Work required
Every line from the one with "Glu104, in CDR3, only" through the last line below should be repeated exactly; pictures stay out of the copy.
****************************************
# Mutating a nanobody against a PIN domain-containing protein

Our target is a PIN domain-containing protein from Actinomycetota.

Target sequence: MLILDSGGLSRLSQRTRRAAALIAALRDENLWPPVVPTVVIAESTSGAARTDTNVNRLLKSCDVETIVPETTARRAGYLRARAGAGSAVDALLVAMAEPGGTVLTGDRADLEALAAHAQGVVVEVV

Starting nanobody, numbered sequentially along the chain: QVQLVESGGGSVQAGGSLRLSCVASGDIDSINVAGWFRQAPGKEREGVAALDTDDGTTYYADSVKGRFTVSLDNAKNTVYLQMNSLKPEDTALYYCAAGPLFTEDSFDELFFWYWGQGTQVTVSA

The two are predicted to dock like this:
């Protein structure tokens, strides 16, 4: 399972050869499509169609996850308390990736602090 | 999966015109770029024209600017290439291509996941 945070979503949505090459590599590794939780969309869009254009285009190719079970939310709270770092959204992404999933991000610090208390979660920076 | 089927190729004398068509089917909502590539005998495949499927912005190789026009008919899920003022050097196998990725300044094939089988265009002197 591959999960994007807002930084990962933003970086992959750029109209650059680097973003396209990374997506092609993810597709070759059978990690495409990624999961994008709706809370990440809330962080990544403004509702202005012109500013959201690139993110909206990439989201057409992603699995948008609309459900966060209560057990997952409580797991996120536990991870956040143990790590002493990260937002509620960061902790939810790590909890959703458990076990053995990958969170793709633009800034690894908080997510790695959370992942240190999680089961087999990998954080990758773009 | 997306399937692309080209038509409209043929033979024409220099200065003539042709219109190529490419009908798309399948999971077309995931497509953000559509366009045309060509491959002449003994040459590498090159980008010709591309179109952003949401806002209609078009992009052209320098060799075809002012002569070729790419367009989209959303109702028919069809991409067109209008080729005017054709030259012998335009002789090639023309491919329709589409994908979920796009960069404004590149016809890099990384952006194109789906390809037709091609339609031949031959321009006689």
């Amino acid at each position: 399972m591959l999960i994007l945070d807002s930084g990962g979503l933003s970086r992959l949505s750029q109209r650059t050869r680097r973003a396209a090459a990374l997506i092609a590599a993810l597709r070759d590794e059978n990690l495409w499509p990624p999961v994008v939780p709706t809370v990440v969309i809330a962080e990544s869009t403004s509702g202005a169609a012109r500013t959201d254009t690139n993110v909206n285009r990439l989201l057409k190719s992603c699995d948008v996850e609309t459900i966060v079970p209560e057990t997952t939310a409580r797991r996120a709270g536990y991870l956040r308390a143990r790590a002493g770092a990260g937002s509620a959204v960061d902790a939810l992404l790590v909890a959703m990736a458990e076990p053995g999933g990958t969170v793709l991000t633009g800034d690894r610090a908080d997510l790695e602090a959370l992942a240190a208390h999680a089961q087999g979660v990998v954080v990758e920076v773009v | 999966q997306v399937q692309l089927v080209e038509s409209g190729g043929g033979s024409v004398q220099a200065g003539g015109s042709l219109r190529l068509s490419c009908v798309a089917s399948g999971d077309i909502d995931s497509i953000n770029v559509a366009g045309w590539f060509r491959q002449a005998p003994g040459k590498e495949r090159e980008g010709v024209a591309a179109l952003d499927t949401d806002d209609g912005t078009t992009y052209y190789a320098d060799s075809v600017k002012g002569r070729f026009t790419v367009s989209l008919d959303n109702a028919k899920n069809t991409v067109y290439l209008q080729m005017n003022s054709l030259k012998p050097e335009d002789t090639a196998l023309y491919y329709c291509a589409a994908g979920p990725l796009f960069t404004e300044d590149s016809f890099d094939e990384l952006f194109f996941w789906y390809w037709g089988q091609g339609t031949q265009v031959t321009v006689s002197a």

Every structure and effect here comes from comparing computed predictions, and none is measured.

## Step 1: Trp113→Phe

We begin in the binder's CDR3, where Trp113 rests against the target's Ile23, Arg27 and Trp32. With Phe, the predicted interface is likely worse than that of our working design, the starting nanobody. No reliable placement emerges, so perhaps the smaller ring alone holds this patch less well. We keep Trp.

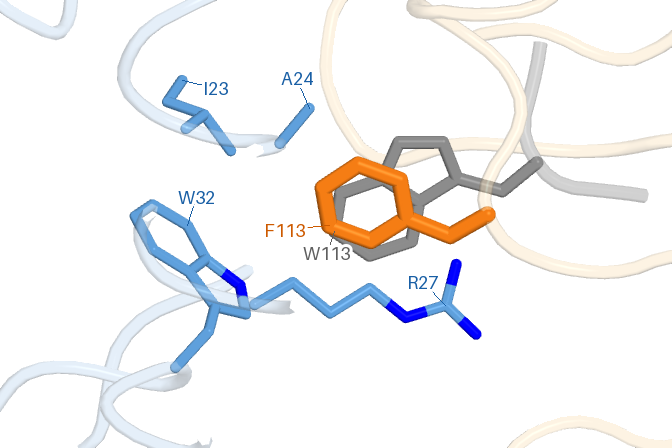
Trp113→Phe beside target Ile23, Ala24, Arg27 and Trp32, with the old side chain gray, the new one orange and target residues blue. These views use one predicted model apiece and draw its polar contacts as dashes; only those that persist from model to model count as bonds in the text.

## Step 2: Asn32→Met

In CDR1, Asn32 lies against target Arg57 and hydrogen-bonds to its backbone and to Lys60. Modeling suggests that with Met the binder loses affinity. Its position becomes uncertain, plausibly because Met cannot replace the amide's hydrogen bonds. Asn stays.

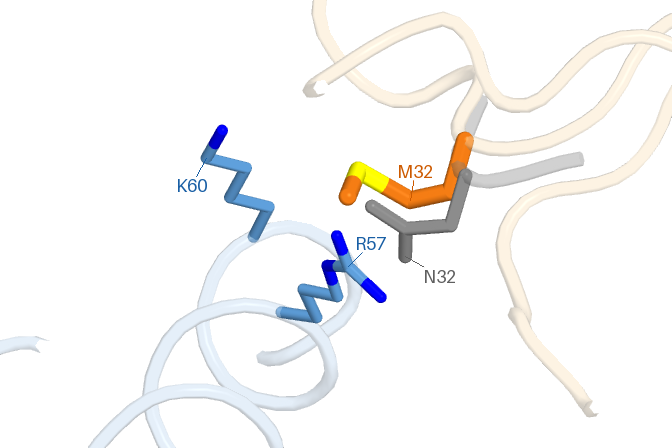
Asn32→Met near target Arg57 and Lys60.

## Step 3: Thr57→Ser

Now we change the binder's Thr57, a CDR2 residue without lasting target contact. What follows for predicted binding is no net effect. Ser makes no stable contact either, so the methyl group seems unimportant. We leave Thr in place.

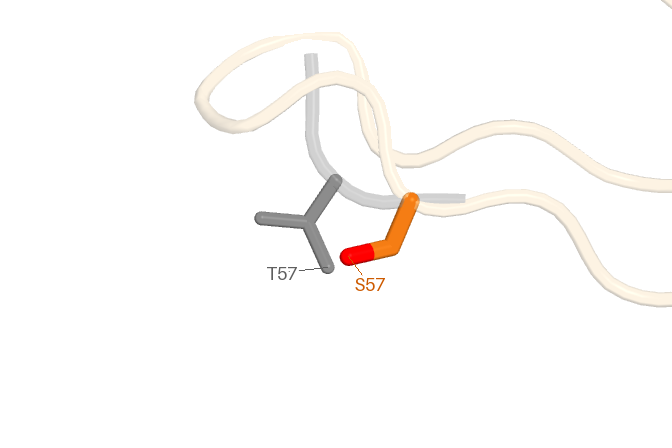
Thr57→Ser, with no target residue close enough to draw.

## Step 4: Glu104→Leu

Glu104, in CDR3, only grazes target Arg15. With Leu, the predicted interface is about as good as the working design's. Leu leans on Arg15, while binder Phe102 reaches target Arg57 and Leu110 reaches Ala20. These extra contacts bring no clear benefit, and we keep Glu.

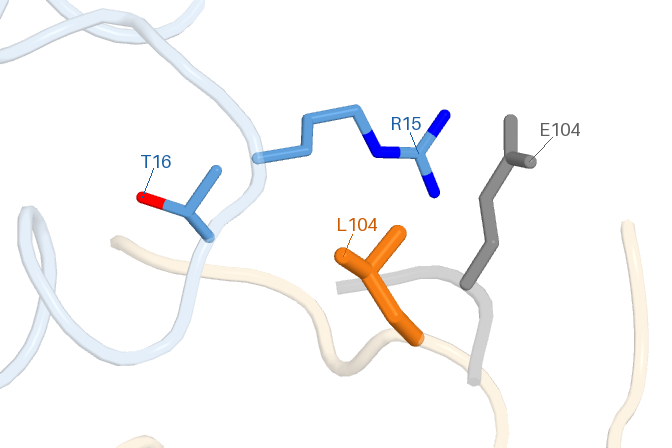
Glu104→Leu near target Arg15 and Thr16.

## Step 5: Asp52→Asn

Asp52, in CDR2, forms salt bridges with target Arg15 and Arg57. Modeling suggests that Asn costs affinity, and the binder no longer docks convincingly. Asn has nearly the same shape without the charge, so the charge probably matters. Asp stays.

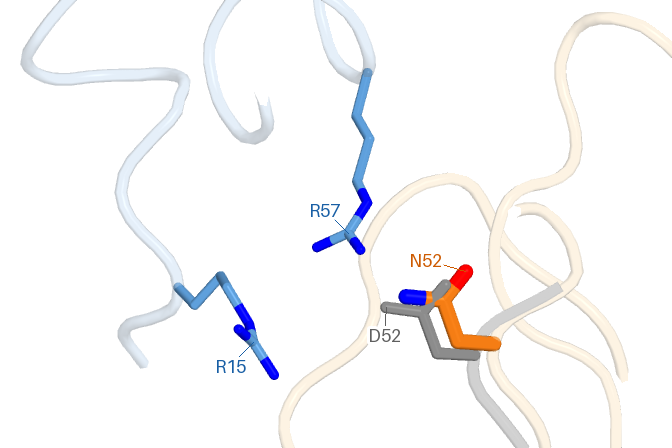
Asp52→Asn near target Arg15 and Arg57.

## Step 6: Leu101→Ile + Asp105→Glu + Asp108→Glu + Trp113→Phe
****************************************
Reply
Glu104, in CDR3, only grazes target Arg15. With Leu, the predicted interface is about as good as the working design's. Leu leans on Arg15, while binder Phe102 reaches target Arg57 and Leu110 reaches Ala20. These extra contacts bring no clear benefit, and we keep Glu.

Glu104→Leu near target Arg15 and Thr16.

## Step 5: Asp52→Asn

Asp52, in CDR2, forms salt bridges with target Arg15 and Arg57. Modeling suggests that Asn costs affinity, and the binder no longer docks convincingly. Asn has nearly the same shape without the charge, so the charge probably matters. Asp stays.

Asp52→Asn near target Arg15 and Arg57.

## Step 6: Leu101→Ile + Asp105→Glu + Asp108→Glu + Trp113→Phe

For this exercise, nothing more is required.